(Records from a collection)
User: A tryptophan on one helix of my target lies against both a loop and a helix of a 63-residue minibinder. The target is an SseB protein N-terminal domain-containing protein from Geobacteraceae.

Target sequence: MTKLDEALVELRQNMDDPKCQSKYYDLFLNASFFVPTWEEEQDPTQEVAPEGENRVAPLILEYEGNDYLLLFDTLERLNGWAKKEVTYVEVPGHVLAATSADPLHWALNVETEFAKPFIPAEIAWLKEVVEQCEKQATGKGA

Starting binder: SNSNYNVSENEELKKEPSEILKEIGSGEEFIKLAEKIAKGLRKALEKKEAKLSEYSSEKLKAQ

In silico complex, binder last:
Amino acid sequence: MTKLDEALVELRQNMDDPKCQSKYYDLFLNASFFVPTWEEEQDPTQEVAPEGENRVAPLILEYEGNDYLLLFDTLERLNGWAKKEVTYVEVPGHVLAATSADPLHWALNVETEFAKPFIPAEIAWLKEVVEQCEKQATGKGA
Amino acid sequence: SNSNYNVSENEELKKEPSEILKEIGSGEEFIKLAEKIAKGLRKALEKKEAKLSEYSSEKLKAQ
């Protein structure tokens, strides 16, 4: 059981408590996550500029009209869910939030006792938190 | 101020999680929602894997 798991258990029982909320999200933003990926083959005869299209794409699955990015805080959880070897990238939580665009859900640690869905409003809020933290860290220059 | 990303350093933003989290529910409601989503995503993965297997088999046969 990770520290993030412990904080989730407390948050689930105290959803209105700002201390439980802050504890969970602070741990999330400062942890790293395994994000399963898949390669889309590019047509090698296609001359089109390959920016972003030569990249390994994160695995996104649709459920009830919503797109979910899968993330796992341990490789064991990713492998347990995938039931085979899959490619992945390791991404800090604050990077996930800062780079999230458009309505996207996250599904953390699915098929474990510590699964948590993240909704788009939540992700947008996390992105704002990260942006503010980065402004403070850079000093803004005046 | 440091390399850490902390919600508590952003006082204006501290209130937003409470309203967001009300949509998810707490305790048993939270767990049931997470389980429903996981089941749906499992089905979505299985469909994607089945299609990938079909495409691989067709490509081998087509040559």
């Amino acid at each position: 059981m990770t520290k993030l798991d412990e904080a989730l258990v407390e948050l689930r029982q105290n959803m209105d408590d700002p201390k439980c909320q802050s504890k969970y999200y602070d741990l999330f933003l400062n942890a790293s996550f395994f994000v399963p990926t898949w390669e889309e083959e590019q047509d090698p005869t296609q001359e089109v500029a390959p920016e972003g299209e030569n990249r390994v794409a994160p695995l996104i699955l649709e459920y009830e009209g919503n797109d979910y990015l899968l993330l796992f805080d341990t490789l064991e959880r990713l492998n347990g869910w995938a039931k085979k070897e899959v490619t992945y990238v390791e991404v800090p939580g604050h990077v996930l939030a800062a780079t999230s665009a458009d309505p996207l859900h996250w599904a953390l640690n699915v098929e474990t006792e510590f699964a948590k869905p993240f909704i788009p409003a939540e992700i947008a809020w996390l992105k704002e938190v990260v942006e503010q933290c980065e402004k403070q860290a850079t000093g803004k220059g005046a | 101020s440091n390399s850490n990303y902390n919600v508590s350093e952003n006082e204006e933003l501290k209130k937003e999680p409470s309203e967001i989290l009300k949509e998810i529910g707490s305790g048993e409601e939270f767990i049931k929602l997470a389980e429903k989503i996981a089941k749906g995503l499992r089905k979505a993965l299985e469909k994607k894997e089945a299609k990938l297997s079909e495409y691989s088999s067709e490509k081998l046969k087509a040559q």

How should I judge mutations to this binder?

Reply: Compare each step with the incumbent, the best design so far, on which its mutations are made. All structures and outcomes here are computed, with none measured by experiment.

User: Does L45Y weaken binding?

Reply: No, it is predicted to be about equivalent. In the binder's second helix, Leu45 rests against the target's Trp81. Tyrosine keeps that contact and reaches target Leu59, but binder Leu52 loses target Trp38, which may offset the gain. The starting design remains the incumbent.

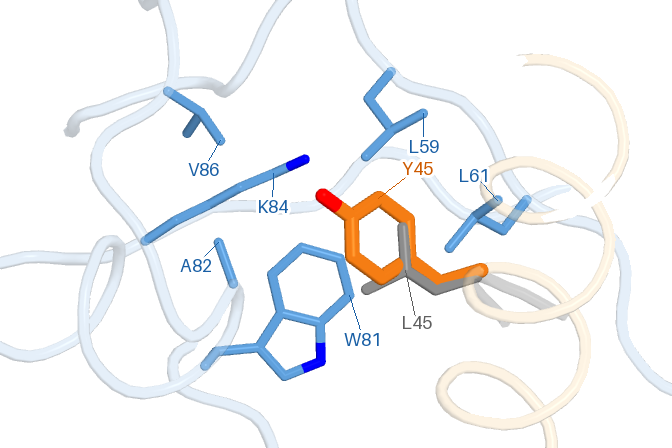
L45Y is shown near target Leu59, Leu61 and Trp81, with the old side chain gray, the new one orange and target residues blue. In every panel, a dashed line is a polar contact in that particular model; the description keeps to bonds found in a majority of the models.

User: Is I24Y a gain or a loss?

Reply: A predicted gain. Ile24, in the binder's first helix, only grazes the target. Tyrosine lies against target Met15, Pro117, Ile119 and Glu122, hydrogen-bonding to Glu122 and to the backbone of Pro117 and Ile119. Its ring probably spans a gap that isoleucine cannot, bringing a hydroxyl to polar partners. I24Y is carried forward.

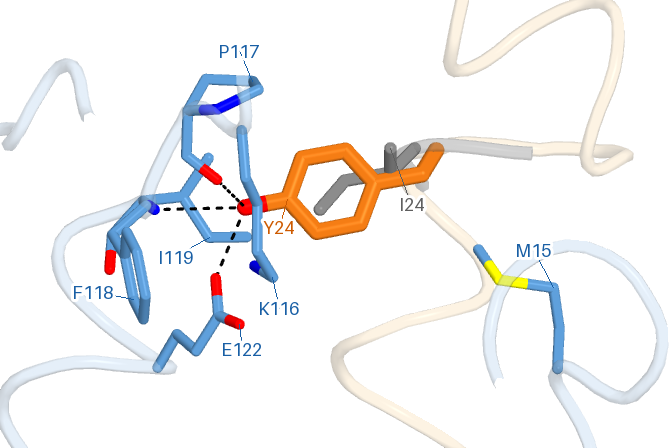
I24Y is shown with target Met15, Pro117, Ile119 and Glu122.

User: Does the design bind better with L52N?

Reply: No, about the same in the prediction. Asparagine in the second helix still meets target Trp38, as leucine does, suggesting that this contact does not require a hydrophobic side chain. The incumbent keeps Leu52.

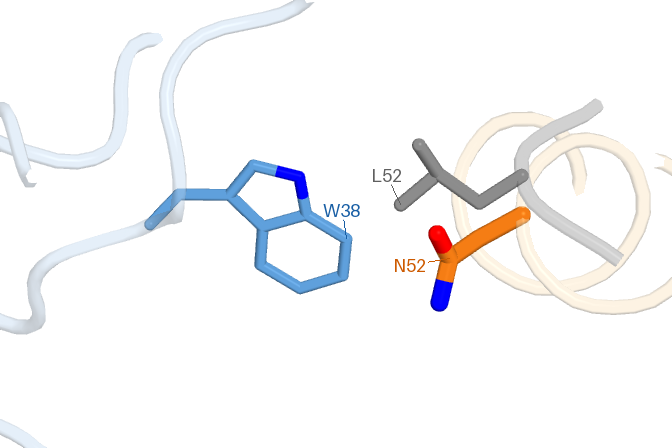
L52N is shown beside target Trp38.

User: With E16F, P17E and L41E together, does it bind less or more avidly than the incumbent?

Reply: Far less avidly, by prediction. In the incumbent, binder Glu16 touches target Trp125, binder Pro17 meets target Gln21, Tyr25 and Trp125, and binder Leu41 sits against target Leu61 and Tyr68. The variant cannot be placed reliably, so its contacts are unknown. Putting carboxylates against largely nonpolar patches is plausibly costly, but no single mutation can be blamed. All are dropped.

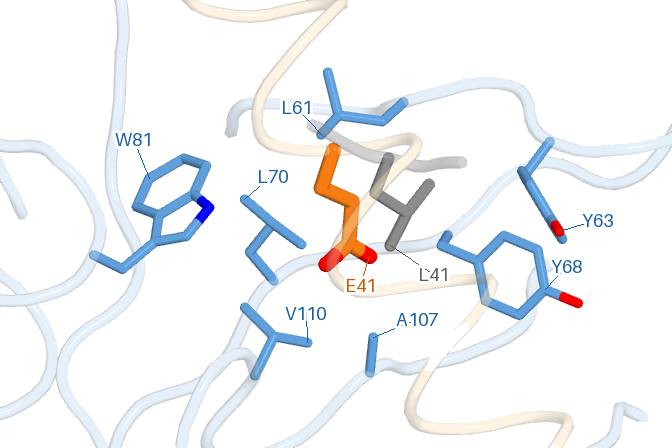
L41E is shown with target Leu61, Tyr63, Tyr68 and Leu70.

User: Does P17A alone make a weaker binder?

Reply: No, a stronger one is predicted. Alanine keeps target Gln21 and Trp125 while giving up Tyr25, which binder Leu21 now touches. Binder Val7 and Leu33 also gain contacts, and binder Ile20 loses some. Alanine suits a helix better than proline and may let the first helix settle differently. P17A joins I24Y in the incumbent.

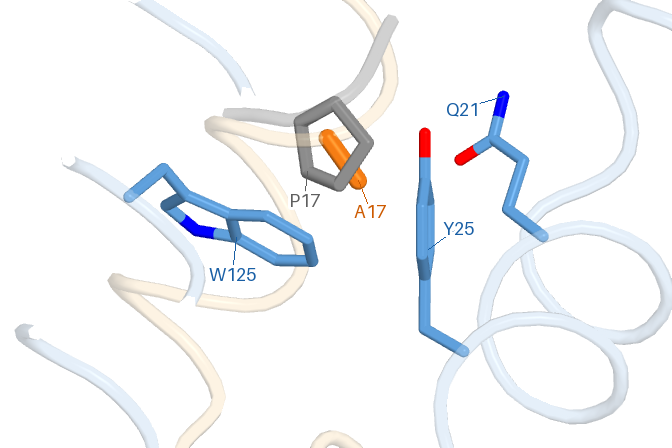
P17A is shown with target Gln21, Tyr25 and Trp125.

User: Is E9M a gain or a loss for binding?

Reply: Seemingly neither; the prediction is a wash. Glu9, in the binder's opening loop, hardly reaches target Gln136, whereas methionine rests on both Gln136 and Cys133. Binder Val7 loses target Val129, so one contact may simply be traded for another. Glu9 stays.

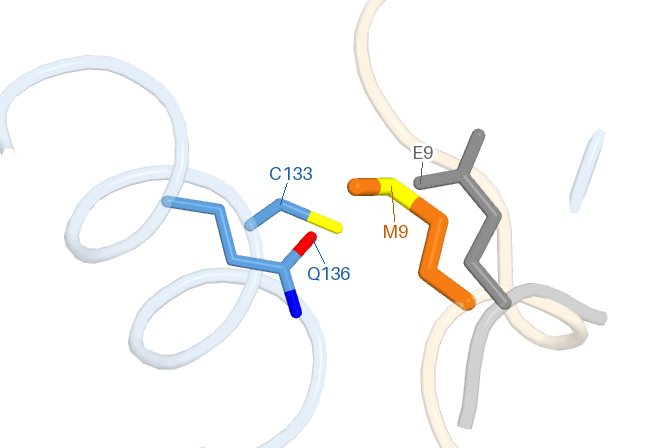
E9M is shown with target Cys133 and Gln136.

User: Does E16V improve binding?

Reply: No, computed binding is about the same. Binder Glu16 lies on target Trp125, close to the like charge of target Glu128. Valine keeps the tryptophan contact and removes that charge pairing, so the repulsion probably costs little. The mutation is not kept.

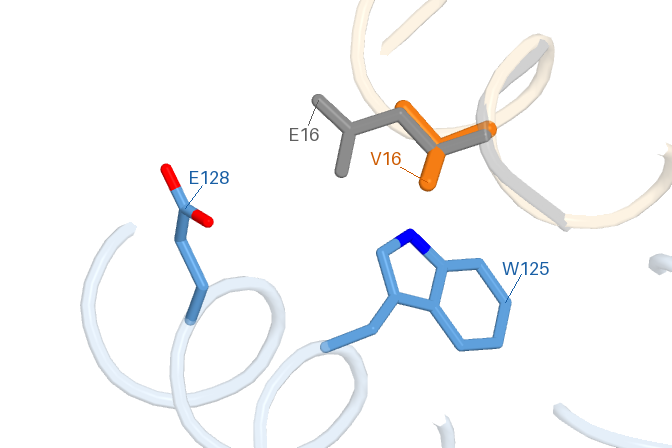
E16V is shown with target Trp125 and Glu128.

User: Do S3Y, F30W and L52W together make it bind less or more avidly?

Exercise aim:
Write down how many lines above contain the string "touches", and nothing besides.

Result of the task:
2